I am a visual artist/designer/teacher. These three aspects of my life are feeding each other. I grew up in France, the son of immigrant parents who came from Morocco to France when they were young, I decided to do the contrary after my studies and came to Morocco to understand more of who I am by developing a practice here. This artistic practice today revolves around imagery and popular imaginaries by exploring their different forms, occurrences, and devices of representation in a Moroccan context.

Which question or theme is central in your work?

I’m interested in developing visual languages that are related to specific contexts, questioning vernacular forms and technologies which produce evolving aesthetics around decorative arts, painting, drawing, sculpture and experimental cinema. I have been conducting a specific research these last years around the decorative arts we can find on moroccan transport trucks. This became a kind of obsession and generated a very diverse body of work.

What was your first experience with art?

We never have been very used to art in my family, I grew up in Epinay Sur Seine in what we call « cité » in France and it was a very marginalized zone with no museums or galleries. My father though used to listen to a lot of jazz and it is something which stay very present in my life. But my very first encounter with visual arts was at the Centre des arts d’Enghien les Bains in France when I was maybe around 13. I don’t remember the exact exhibition but the art center just opened and it was a collective show of south korean artists, most of the works exhibited were photographs. I was pretty amazed by the aura of the place and the art pieces, I never saw anything like that before, I remember just sitting there on the ground feeling very strange about everything. I kept coming back to that place a lot after this first encounter. A funny story is that I fell in love also with their communication, I think the designer was Michal Batory from Poland. I remember stealing posters in the streets or wherever I could find them with friends. My room was full of these. In a way, I decided to become an artist and a designer at that moment. I think since that day I have kept searching for that exact first feeling.

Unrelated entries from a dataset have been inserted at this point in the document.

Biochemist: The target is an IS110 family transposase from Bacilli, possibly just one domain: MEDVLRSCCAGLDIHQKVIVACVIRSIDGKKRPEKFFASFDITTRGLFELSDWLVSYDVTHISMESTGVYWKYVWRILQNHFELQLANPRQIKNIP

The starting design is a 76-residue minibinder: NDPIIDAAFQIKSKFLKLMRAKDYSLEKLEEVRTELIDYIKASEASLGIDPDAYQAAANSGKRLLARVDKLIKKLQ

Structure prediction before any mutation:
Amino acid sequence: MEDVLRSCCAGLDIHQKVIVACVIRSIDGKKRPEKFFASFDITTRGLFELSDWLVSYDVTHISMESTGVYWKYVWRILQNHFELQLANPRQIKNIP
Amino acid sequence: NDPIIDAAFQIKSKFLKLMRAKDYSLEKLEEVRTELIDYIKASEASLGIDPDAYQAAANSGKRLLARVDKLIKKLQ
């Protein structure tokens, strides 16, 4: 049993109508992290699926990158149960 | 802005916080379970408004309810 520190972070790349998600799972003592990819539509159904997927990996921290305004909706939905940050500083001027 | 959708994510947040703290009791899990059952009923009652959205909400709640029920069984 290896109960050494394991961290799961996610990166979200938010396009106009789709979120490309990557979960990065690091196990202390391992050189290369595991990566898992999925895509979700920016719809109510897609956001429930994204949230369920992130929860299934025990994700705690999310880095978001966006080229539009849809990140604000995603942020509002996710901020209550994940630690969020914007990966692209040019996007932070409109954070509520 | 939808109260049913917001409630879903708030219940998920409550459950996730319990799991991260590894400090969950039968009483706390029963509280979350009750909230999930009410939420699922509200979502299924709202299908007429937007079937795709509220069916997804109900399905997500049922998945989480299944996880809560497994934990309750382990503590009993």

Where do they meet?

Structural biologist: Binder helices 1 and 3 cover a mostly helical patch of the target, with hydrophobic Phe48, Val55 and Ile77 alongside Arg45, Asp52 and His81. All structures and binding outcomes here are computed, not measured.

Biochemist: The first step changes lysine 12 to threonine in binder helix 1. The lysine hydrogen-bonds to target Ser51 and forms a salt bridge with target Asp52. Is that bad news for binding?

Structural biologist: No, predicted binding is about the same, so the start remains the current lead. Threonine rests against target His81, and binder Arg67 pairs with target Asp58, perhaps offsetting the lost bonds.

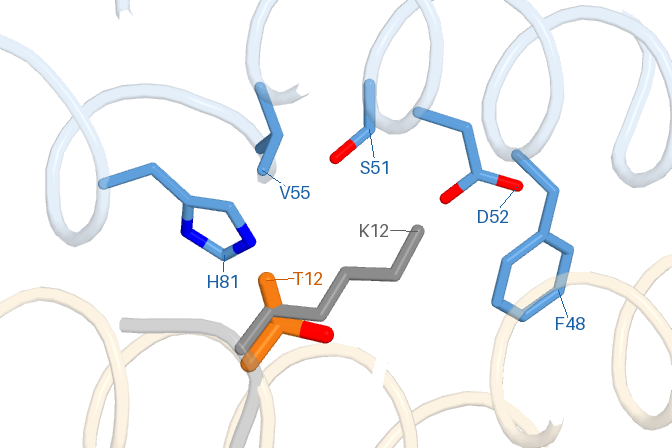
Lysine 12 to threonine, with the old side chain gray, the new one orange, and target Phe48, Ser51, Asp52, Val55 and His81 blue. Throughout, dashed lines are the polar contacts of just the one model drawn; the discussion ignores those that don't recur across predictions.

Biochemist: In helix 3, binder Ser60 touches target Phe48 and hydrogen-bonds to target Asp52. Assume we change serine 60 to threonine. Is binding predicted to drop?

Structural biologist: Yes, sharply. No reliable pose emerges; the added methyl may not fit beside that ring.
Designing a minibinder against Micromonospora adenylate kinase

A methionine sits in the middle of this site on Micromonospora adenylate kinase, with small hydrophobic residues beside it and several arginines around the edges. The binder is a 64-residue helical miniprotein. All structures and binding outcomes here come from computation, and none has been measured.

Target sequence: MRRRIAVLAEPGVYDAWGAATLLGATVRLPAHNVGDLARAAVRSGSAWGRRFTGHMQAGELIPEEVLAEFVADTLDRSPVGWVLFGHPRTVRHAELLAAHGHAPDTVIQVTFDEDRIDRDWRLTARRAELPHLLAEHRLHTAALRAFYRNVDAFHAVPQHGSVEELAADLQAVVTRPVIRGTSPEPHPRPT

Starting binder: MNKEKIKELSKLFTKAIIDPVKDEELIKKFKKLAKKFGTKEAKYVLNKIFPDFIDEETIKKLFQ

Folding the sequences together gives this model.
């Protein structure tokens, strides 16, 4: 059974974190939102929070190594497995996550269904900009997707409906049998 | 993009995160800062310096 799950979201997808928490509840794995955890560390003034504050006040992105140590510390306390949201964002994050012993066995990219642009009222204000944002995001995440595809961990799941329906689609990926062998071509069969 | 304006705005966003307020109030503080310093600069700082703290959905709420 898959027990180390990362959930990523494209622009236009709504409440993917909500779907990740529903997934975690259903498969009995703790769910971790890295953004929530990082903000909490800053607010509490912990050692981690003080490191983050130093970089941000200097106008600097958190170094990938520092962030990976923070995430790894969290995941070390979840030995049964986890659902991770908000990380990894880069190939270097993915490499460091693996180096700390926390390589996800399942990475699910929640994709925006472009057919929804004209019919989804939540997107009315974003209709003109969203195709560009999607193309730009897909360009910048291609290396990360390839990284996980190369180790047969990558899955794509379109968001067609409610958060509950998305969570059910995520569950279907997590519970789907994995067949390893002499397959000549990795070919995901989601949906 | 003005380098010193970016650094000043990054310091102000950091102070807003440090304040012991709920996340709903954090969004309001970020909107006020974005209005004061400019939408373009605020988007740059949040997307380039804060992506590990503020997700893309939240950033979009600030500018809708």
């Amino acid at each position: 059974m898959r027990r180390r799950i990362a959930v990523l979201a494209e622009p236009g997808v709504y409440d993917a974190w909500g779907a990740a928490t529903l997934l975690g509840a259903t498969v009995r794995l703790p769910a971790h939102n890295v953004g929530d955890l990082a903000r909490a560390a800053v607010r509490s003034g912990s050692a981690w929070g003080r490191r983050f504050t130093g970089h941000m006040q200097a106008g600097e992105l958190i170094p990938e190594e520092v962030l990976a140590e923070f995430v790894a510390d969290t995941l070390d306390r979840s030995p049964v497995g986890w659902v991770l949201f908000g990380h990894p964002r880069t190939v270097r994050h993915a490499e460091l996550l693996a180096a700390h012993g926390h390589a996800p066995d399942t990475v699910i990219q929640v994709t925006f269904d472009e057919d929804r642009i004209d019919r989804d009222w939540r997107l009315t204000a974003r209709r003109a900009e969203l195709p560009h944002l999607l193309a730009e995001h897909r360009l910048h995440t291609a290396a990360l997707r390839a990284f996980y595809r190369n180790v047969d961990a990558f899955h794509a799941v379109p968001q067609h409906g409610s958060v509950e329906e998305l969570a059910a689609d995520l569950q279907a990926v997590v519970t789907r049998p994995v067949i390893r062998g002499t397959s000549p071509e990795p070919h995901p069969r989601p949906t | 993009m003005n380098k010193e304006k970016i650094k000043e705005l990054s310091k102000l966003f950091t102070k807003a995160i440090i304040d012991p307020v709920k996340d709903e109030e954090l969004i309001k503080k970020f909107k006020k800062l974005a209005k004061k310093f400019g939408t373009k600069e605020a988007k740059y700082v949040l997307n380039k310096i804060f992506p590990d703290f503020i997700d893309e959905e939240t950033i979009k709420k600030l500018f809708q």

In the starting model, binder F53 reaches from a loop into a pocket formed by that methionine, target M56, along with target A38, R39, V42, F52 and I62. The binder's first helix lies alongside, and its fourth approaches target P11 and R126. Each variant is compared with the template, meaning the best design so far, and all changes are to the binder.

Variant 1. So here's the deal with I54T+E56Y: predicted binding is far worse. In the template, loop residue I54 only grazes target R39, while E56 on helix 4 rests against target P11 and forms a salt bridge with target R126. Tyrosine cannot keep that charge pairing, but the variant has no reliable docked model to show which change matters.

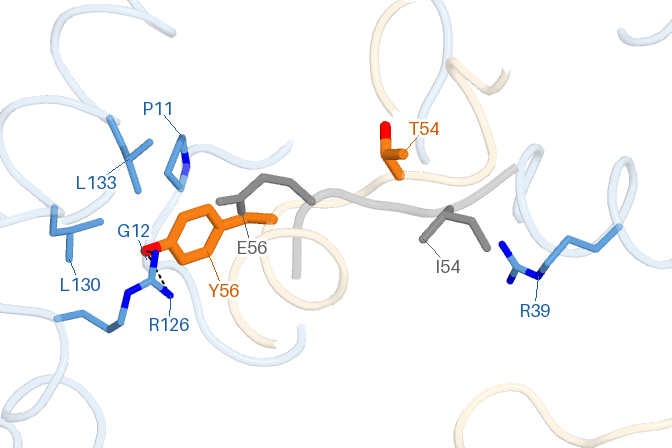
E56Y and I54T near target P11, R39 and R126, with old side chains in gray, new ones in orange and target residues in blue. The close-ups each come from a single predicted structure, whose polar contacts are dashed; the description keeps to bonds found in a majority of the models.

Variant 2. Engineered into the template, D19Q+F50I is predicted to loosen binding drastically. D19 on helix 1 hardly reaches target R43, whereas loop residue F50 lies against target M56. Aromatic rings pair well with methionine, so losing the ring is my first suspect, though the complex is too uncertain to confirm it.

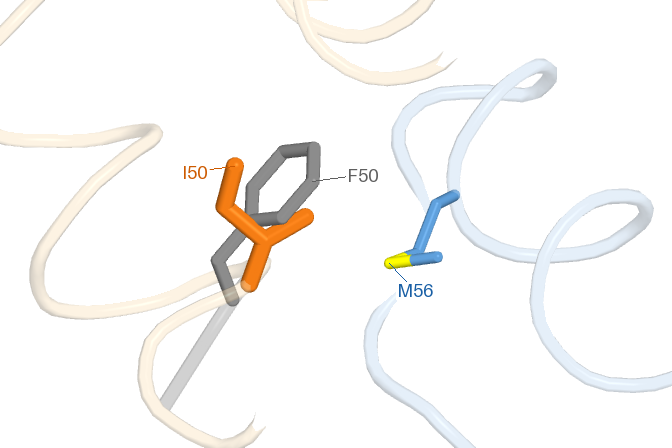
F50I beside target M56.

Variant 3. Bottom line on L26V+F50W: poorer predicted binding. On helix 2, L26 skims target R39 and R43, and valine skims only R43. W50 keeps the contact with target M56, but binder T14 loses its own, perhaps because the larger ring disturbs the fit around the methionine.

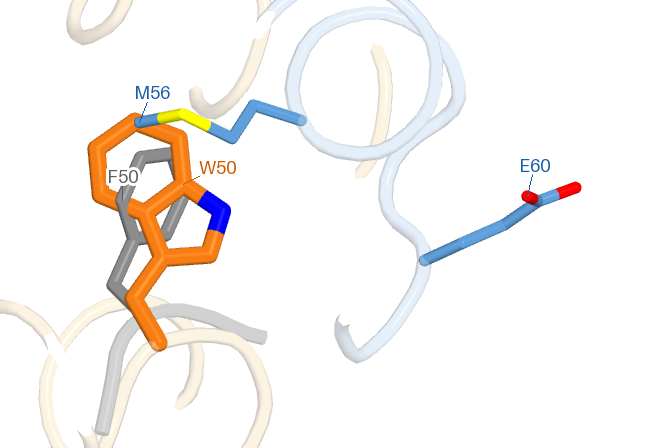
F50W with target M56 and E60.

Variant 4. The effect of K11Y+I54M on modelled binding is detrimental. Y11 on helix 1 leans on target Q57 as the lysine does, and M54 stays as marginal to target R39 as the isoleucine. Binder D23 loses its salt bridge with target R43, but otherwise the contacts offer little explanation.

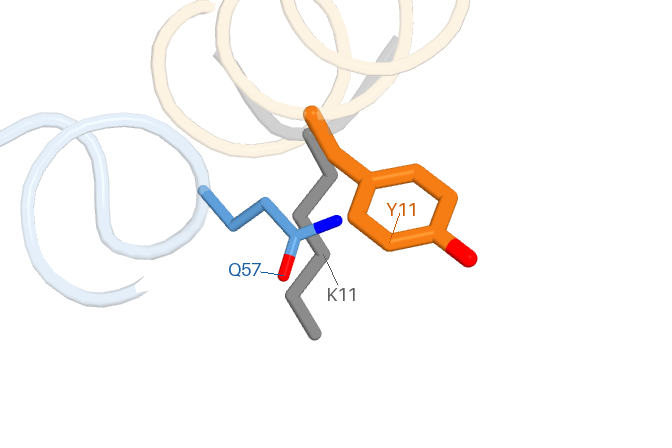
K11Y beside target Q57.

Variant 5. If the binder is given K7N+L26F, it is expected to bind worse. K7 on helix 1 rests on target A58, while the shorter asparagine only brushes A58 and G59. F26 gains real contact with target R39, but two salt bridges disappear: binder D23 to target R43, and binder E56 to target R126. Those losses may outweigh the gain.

What is your greatest source of inspiration?

I am always on a quest of researching informal, vernacular aesthetics in order to see how it can affect my way of working and understanding the world. Recently the streets of Morocco became a real ground of investigation for me, I try to document everything, each time starting a kind of investigation to understand what are the technics, stories, relations existing behind what I like to call aesthetic phenomenons.

What do you need in order to create your work?

Usually I can start working when I feel there is a system that can be explored. I define the rules of this system or I start from an object for example ruled by his own system. From that moment I start declining, complexifying in ways that allows me to be the witness of shapes and stories that slides to become something else. I like starting from a very defined process only to observed it becoming something totally different. This is my way of being in relation to the world and to the things I’m interested in. It’s like being in a tunnel and feeling the need to yell to hear the distortion of your voice and in consequence being able to measure the tunnel’s architecture.

What work or artist has most recently surprised you?

I never go anywhere without a book from Roger Callois named « Pierres ». I keep coming back also to Cyprien Gaillard’s work, I’m amazed by how he embraces the poetry of entropy. There is also the work of Kasper Bosmans!